Kelly Pace-Wilson
- Country (sports): United States
- Born: September 5, 1973 (age 52) Huntsville, Alabama, U.S.
- Plays: Right-handed
- Prize money: $37,110

Singles
- Highest ranking: No. 196 (October 14, 1996)

Doubles
- Career titles: 0 WTA / 3 ITF
- Highest ranking: No. 134 (January 26, 1998)

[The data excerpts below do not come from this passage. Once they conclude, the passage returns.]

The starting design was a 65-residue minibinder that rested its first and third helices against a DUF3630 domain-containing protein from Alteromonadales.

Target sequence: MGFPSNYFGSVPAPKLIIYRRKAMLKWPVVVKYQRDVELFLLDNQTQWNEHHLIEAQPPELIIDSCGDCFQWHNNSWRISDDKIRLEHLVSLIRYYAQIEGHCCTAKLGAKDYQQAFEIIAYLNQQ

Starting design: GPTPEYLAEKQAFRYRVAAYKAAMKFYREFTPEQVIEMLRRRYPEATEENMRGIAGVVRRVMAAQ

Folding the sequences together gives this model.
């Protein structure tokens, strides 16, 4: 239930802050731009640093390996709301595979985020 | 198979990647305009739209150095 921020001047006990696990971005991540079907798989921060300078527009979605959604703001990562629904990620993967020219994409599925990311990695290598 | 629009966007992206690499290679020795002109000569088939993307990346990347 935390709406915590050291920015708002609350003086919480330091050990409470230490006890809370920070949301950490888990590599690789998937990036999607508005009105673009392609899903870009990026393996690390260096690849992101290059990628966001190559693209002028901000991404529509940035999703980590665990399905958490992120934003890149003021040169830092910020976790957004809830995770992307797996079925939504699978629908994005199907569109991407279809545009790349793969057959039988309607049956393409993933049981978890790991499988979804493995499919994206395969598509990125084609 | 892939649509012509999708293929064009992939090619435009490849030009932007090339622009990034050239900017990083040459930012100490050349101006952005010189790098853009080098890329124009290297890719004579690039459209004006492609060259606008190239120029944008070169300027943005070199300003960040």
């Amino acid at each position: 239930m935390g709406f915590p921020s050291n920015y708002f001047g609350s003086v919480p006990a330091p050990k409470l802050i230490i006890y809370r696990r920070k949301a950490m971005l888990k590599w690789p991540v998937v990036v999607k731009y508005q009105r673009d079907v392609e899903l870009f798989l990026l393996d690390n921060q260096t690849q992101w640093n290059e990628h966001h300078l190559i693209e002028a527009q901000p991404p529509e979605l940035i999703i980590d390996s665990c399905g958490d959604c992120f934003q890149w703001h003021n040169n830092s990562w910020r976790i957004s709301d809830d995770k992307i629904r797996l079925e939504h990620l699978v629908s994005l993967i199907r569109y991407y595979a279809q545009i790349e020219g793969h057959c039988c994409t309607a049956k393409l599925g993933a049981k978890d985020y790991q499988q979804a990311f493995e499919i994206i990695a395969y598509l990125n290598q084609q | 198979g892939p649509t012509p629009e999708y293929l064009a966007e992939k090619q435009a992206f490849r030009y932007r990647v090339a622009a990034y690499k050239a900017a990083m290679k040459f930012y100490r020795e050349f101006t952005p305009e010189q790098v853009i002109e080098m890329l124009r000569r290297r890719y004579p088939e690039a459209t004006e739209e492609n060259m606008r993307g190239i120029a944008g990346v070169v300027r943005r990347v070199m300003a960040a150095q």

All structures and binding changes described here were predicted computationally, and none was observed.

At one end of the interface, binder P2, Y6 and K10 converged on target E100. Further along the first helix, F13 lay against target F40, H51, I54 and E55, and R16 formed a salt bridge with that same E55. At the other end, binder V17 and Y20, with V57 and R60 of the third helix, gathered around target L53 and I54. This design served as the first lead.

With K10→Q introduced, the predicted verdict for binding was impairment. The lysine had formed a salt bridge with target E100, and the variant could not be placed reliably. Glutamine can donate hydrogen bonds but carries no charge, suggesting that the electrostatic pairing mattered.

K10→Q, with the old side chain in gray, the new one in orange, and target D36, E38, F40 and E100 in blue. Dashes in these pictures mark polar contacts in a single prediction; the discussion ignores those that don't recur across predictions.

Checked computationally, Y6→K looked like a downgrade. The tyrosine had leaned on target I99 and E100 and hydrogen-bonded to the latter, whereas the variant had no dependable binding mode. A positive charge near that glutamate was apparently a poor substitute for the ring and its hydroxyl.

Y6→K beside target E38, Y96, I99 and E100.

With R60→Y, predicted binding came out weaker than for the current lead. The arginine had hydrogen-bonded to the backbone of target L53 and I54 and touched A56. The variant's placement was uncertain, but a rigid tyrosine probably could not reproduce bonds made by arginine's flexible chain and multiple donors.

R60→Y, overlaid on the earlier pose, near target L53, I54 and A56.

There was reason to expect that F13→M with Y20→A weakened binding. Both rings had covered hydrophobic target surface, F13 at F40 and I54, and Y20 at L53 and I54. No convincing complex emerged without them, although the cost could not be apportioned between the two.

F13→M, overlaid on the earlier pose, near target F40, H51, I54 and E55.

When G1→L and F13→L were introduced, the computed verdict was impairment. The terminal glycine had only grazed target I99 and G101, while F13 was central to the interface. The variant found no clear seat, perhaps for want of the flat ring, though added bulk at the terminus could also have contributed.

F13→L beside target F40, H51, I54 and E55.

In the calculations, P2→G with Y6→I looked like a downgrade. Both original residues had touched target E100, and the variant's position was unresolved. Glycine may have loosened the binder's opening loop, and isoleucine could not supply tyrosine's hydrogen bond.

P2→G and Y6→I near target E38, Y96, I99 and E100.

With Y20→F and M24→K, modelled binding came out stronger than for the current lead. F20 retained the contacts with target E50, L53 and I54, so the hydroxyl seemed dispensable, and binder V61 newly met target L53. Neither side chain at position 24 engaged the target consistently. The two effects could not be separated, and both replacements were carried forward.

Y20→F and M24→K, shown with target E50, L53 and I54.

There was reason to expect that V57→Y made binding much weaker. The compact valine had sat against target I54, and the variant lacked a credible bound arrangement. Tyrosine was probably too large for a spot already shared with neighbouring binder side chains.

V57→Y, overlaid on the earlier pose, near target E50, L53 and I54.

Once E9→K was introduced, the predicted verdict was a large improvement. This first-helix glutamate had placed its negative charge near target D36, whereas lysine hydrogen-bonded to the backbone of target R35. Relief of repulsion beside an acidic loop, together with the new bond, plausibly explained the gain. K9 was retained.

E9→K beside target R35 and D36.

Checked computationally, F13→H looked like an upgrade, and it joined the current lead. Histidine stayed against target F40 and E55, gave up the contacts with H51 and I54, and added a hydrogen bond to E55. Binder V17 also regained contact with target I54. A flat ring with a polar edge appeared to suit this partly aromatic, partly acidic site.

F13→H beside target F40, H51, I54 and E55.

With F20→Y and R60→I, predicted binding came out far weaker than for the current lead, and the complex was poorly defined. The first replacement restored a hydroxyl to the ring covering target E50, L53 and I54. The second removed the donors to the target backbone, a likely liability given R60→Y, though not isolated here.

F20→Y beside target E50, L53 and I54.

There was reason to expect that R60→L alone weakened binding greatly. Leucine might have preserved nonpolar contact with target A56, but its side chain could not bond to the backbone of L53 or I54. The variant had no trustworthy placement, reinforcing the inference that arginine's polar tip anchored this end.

Grand Slam doubles results
- US Open: 1R (1996)

= Kelly Pace-Wilson =

American tennis player

Kelly Pace-Wilson (born September 5, 1973) is an American former professional tennis player. She competed in the 1990s under her maiden name Kelly Pace.

==Biography==
Born in Huntsville, Alabama, Pace-Wilson played college tennis at the University of Texas at Austin (Longhorns) from 1992 to 1995. She was a five-time All-American and was a member of two NCAA championship winning teams. The second of those championships came in her senior year in 1995, when she reached the top of the ITA rankings and was runner-up in both singles and doubles at the NCAA championships. She won a bronze medal for the United States at the 1995 Summer Universiade in Fukuoka, graduating that year with the Longhorns record for most career wins in singles.

Pace, a right-handed player, reached a best singles ranking on the professional tour of 196 in the world. In doubles she was ranked as high as 134 and featured as a qualifier in the main draw of the 1996 US Open, with Jane Chi. She won three ITF doubles titles, which included a $75,000 tournament in Wichita in 1997.

Upon getting married, Kelly Wilson began playing competitive golf. Her achievements include qualifying for 12 USGA National Championships, a runner-up finish in the 2009 California Women's Amateur Championships, winning the 2020 Sacramento City Championship, and winning the inaugural NCGA Women's Mid Amateur Championship in 2021. Wilson nearly qualified for the 2014 US Open Championship in golf, which would have made her only the 3rd women to participate in both the tennis and golf version of this Championship.